On its newest effort Wish You Were Here, which dropped Friday with a CD release show at the Yellowhead Brewing Company, the band has stripped its romantic folk-pop to the core.
The acoustically-driven songs even leave space for creaking chairs, a chorus of birds and a purring cat, all sounds you can pick out if you listen closely.
“It’s a very quiet, simple record,” says guitarist Ryan Anderson.
“We tried to strip down the record to almost nothing, but at the same time make them pop songs.”
Ryan’s wife Rebecca Anderson, who shares vocal duties and adds accordion, piano and the Greek stringed instrument baglama, says F&M is making a conscious effort to escape the trend of excessive layering in popular music.
“I think it’s just us embracing that it’s OK to be more quiet. It’s OK to let the song speak for itself. If you’ve got a good song, you don’t need to put a layer of noise on it,” Rebecca says.
“When you listen to some of these pop songs or rock songs, they kind of lose what the song is really about. It becomes background noise. And I think (it’s about) bringing back the song, listening to the song itself rather than that wall of noise, bringing back the meaning.”
The band’s website even contains the rather heavy tagline, “Making space for meaning in anti-billboard rock.” Ryan doesn’t want to come off too serious, however. After all, this is a band that recorded the theme from The Littlest Hobo for its acclaimed 2010 album Sincerely, F&M.
Ryan just wants to stay as far as possible from wherever his pop peers are going.
“To be frank, if everyone moved away from dance music and started doing the same thing (that we’re doing), I guarantee we’d be coming out with a dance record,” he jokes.
Wish You Were Here, recorded with third band member Bryan Reichert, is informed by F&M’s incessant cross-country touring – for the last several years, the band has released a record a year while playing countless venues from coast to coast.
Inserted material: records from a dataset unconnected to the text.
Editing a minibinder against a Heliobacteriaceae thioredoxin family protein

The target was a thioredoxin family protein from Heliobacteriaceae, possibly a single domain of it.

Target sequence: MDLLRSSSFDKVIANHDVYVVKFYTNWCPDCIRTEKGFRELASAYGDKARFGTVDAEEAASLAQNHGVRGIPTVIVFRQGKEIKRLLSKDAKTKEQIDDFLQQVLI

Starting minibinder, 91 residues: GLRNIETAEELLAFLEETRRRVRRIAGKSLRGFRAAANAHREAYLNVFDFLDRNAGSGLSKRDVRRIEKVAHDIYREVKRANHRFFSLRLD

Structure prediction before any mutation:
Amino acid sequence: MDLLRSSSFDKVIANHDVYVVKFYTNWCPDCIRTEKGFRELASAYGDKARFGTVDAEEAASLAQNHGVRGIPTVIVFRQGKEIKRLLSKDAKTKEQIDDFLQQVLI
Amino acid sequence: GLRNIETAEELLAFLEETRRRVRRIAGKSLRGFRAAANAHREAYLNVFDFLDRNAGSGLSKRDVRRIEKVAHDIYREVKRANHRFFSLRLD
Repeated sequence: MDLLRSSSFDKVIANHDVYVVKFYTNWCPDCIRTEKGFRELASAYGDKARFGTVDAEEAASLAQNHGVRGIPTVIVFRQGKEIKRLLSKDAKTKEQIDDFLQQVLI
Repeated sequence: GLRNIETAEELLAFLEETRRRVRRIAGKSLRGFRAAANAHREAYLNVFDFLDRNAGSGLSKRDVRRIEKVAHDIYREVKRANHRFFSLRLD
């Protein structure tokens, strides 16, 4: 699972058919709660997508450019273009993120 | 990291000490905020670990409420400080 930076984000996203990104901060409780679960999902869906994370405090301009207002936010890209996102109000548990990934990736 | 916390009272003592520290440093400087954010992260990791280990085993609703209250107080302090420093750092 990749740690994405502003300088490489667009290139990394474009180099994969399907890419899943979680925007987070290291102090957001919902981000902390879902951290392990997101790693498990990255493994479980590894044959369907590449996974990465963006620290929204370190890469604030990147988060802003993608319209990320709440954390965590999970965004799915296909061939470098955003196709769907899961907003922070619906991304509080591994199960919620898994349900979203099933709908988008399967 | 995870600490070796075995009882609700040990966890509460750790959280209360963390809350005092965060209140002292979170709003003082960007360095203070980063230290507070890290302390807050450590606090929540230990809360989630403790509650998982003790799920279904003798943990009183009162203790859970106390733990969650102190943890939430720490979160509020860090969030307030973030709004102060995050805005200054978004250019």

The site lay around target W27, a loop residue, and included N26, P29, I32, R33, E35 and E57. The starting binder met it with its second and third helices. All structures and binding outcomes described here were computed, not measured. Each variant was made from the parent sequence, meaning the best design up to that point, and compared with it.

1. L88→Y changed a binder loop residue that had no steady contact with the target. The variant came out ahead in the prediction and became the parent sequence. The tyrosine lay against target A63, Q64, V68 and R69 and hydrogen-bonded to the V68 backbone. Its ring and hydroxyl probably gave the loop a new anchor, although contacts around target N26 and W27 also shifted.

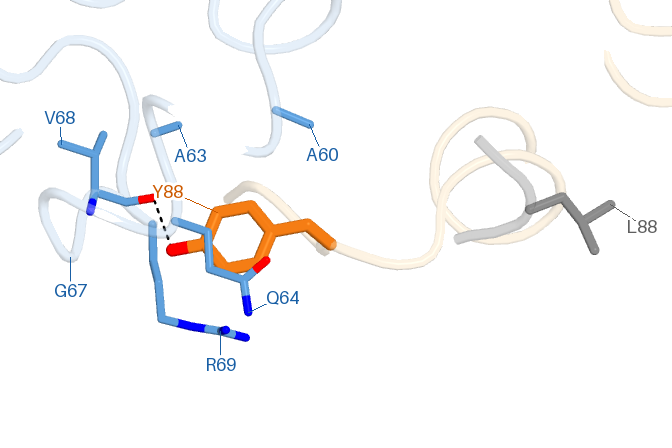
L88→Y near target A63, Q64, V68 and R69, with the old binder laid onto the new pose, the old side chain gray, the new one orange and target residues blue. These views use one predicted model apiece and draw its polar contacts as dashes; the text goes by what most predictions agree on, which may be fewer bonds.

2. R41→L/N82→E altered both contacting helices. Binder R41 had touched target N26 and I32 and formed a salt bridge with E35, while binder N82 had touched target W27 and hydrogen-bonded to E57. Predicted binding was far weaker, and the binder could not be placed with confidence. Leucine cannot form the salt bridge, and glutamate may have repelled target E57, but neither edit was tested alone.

“We kind of never stopped and we would just go from touring to the studio,” Ryan says. “So this record is a response to it. It’s very exhausted sounding, tired. It’s a romantic record.”
Although F&M is hardly a household name in Edmonton (and they won’t tell you what the letters stand for), the band’s delicate, emotional songs routinely garner high praise from publications across Canada.
Taking the pros and cons of busy road life in stride, Ryan figures he’s just about where he wants to be as a musician.
“Everyone says, ‘You know what you’ve got to do?’ Or, ‘Hopefully you’ll make it, fingers crossed.’ And I’m like, sorry but we already have. We have a small following, we can make money doing this, we tour the country and by the same token we get good responses by making the music we want to be making,” he says.
“Ultimately, I really wish we could put out two records a year. If there is a goal, that would be it – more work.”
F&M will perform as a five-piece Friday, and Orit Shimoni and Tyler Butler will warm up the stage.